====== RECORDS FOR THIS EXERCISE ======
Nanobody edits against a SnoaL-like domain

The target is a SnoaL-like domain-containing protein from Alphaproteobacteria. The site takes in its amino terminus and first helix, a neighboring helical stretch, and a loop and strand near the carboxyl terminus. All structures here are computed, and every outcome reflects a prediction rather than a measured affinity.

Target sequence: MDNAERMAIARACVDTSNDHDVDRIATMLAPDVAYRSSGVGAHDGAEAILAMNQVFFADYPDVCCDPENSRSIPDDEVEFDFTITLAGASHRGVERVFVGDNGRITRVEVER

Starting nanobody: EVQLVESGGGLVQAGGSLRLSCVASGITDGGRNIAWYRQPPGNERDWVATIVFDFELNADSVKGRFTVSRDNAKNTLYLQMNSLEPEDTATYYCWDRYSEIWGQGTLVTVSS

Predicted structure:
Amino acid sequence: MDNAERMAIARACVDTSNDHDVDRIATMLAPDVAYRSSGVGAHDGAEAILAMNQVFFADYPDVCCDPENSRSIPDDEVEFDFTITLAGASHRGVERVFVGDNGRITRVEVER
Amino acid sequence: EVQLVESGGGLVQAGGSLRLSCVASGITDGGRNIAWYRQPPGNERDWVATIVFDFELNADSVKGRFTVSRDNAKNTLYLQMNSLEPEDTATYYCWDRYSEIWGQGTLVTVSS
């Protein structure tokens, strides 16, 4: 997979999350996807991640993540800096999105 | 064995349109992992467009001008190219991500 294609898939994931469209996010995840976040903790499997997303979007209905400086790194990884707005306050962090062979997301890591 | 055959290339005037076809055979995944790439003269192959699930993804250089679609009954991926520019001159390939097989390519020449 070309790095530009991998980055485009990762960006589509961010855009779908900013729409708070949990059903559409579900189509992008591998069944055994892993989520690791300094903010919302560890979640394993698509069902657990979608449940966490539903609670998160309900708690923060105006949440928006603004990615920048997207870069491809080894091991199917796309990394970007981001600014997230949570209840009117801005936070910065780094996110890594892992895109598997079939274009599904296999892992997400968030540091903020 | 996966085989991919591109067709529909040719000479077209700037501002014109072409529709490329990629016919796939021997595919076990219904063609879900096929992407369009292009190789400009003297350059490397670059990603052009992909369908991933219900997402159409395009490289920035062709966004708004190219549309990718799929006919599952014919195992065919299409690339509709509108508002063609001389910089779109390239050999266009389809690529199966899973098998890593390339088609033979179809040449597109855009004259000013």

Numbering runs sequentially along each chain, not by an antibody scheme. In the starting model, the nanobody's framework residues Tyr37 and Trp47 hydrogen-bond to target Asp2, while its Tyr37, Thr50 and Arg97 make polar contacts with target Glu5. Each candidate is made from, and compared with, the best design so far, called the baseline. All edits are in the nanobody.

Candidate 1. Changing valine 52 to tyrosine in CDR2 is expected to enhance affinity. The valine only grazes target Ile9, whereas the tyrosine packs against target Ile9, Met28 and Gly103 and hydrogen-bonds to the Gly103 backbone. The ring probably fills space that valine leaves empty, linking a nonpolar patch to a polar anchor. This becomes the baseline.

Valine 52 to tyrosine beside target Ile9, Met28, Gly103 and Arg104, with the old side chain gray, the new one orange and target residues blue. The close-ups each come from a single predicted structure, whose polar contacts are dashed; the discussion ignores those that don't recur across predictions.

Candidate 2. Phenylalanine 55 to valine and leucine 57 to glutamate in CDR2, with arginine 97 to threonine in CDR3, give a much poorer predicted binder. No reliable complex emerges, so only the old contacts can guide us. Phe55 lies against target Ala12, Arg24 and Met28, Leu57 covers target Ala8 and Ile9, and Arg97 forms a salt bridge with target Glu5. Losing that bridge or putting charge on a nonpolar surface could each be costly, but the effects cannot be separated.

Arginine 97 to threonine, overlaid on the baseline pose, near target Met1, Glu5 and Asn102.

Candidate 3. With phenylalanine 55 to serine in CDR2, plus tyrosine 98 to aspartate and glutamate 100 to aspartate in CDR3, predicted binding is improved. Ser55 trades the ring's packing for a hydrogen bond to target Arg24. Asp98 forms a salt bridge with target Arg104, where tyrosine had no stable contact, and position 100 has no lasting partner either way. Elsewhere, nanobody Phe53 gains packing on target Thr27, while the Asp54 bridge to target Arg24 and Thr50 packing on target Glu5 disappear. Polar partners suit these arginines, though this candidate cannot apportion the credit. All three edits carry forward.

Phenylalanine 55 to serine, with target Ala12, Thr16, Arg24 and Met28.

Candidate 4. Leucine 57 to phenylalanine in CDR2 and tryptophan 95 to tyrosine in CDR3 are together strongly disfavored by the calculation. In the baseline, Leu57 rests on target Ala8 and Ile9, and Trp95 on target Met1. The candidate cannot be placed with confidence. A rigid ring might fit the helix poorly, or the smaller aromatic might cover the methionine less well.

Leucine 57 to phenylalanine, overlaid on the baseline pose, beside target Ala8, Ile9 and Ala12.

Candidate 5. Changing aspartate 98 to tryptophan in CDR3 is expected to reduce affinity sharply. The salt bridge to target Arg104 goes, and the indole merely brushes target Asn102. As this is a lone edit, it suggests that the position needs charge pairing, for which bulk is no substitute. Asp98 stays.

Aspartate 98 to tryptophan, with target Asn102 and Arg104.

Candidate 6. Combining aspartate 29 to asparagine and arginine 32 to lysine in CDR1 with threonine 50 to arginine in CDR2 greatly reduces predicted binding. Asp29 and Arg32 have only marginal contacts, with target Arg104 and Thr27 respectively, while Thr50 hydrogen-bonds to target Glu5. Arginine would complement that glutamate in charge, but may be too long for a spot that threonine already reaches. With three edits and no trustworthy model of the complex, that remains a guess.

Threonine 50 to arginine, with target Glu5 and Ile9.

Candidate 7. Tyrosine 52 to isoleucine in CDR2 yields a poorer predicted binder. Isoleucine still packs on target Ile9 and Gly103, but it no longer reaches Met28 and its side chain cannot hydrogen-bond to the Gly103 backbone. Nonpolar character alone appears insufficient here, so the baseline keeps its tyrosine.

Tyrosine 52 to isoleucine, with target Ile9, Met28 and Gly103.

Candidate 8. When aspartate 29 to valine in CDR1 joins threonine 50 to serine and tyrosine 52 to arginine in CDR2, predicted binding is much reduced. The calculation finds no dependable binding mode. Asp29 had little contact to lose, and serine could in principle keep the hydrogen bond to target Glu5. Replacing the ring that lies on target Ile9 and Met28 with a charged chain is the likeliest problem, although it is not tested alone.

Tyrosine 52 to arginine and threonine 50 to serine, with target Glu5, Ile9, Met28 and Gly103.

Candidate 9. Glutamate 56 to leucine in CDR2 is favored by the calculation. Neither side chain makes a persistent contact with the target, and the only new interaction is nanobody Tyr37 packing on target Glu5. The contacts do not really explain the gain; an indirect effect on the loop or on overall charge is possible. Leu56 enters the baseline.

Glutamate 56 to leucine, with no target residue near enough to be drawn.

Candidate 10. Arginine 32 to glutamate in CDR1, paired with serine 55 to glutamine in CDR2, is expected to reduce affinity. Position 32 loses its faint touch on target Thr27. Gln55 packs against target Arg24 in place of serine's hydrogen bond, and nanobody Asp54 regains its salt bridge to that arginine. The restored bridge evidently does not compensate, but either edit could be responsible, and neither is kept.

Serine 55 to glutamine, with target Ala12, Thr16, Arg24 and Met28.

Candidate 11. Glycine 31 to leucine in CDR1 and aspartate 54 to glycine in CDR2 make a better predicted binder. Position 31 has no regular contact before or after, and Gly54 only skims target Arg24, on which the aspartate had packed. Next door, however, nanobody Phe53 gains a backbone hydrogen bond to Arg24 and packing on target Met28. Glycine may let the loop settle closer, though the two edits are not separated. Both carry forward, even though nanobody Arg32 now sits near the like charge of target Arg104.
======
WHAT YOU ARE ASKED TO DO: When the line with "Arginine 97 to threonine, overlaid" is reached in the data above, start copying there, and copy each line exactly until the line with "Phenylalanine 55 to serine, with" has been copied; copy nothing else.

WRITTEN ANSWER:
Arginine 97 to threonine, overlaid on the baseline pose, near target Met1, Glu5 and Asn102.

Candidate 3. With phenylalanine 55 to serine in CDR2, plus tyrosine 98 to aspartate and glutamate 100 to aspartate in CDR3, predicted binding is improved. Ser55 trades the ring's packing for a hydrogen bond to target Arg24. Asp98 forms a salt bridge with target Arg104, where tyrosine had no stable contact, and position 100 has no lasting partner either way. Elsewhere, nanobody Phe53 gains packing on target Thr27, while the Asp54 bridge to target Arg24 and Thr50 packing on target Glu5 disappear. Polar partners suit these arginines, though this candidate cannot apportion the credit. All three edits carry forward.

Phenylalanine 55 to serine, with target Ala12, Thr16, Arg24 and Met28.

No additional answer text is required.